Running Docker Swarm

The Docker engine runs with swarm mode disabled by default. To run Docker in swarm mode, you can either create a new swarm or have the container join an existing swarm. 

To create a swarm, run the docker swarm init command, which creates a single-node swarm on the current Docker engine. The current node becomes the manager node for the newly created swarm.

The output for the docker swarm init command tells you which command you need to run on other Docker containers to allow them to join your swarm as worker nodes. 

Other nodes can access the SwarmKit API using the manager node's advertised IP address. SwarmKit is a toolkit for orchestrating distributed systems, including node discovery, task scheduling, and more. 

Each node requires a secret token to join a swarm. The token for worker nodes is different from the token for manager nodes, and the token is only used at the time a container joins the swarm. 

Manager tokens should be strongly protected, because any access to the manager token grants control over an entire swarm. 


For more details, see the Swarm documentation: Run Docker in Swarm mode

Common Docker Swarm Operations

In this section you will learn:

Creating and Joining a Swarm  

The Docker engine runs with swarm mode disabled by default. To run Docker in swarm mode, you can either create a new swarm or have the container join an existing swarm. 

To create a swarm – run the docker swarm init command, which creates a single-node swarm on the current Docker engine. The current node becomes the manager node for the newly created swarm.

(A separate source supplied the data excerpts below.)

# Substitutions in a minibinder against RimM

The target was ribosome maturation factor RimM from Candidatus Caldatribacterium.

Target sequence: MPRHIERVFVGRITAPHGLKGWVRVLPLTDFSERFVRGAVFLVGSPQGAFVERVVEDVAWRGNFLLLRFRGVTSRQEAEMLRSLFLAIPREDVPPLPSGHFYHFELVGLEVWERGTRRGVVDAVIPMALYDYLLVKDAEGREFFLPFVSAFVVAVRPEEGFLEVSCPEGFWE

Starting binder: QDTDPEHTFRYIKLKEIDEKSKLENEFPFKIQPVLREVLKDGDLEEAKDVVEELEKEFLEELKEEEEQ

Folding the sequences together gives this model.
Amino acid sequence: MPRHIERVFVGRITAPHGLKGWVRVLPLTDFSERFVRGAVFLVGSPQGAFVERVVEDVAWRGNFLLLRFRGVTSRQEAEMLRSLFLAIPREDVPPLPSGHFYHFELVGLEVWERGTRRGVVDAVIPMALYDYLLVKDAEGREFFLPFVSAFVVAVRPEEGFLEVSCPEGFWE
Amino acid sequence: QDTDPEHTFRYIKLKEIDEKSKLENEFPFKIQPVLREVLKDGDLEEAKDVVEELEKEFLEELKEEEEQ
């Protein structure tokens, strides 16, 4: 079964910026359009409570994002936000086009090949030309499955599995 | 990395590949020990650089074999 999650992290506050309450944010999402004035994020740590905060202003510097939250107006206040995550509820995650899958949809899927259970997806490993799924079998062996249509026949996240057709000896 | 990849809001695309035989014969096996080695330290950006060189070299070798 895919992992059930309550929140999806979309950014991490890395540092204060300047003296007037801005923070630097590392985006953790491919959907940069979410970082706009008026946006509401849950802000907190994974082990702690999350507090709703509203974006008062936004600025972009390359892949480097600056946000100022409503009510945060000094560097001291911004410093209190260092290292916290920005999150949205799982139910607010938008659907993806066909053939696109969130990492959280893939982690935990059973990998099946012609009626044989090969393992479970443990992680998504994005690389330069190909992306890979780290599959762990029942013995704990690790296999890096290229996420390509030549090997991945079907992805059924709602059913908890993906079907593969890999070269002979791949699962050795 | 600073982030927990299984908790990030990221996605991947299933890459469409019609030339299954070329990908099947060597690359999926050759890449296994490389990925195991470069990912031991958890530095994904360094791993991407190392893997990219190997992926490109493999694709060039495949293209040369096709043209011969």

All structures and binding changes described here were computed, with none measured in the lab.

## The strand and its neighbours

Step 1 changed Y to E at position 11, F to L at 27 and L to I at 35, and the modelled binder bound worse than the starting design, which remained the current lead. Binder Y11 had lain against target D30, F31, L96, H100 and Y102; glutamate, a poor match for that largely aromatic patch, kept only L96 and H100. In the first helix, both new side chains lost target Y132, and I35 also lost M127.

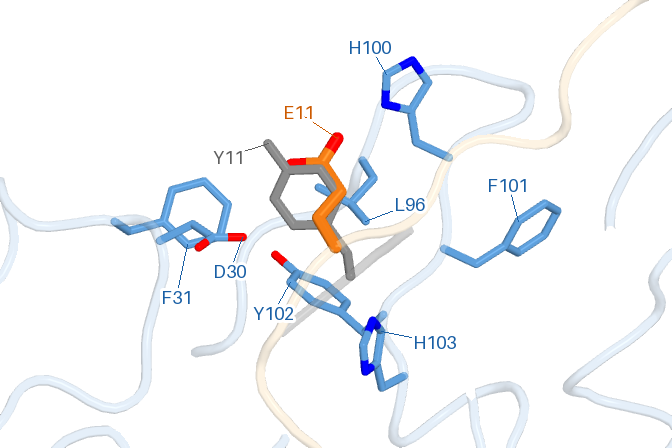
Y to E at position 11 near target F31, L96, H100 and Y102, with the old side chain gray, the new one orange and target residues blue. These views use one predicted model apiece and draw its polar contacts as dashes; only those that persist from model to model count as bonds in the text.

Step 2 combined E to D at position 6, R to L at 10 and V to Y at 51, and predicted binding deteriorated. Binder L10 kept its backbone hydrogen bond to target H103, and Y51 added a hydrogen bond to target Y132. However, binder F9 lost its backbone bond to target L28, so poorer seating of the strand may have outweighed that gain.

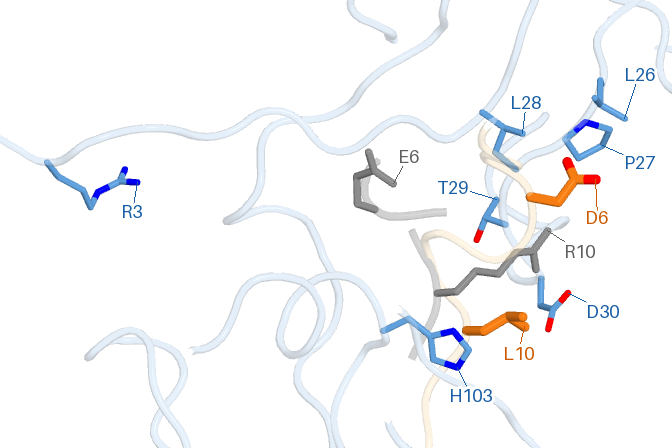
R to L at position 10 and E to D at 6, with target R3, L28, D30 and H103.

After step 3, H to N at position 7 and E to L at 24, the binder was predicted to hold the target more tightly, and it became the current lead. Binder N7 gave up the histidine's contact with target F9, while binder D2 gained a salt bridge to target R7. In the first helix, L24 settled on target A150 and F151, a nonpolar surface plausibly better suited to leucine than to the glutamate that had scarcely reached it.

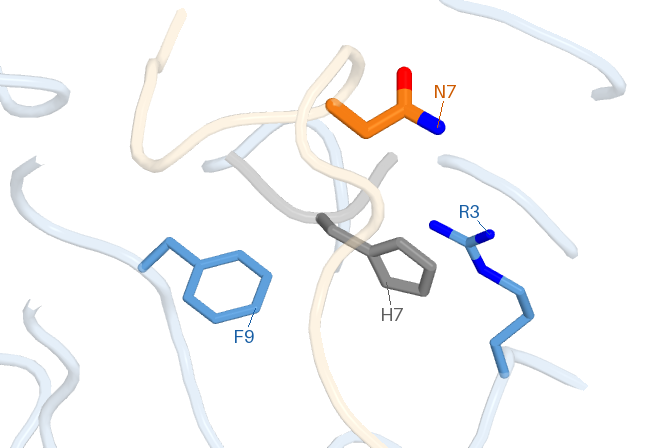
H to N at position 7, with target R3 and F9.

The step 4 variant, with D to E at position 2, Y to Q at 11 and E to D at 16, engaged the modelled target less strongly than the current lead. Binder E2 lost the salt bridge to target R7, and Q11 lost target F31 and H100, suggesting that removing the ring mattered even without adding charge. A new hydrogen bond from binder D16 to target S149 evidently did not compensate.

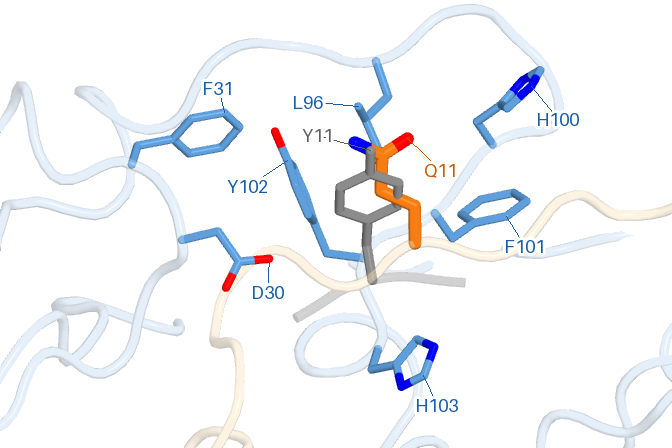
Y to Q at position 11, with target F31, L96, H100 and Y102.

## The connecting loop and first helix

To join a swarm – the output for the docker swarm init command tells you which command you need to run on other Docker containers to allow them to join your swarm as worker nodes, including a “join token”. For example, to add a worker to this swarm, run the following command:

docker swarm join \
--token SWMTKN-1-49nj1cmql0jkz5s954yi3oex3nedyz0fb0xx14ie39trti4wxv-8vxv8rssmk743ojnwacrr2e7c \
192.168.99.100:2377

There is a different join token for worker nodes and manager nodes. The token is only used at the time a container joins the swarm. Manager tokens should be strongly protected, because any access to the manager token grants control over an entire swarm. 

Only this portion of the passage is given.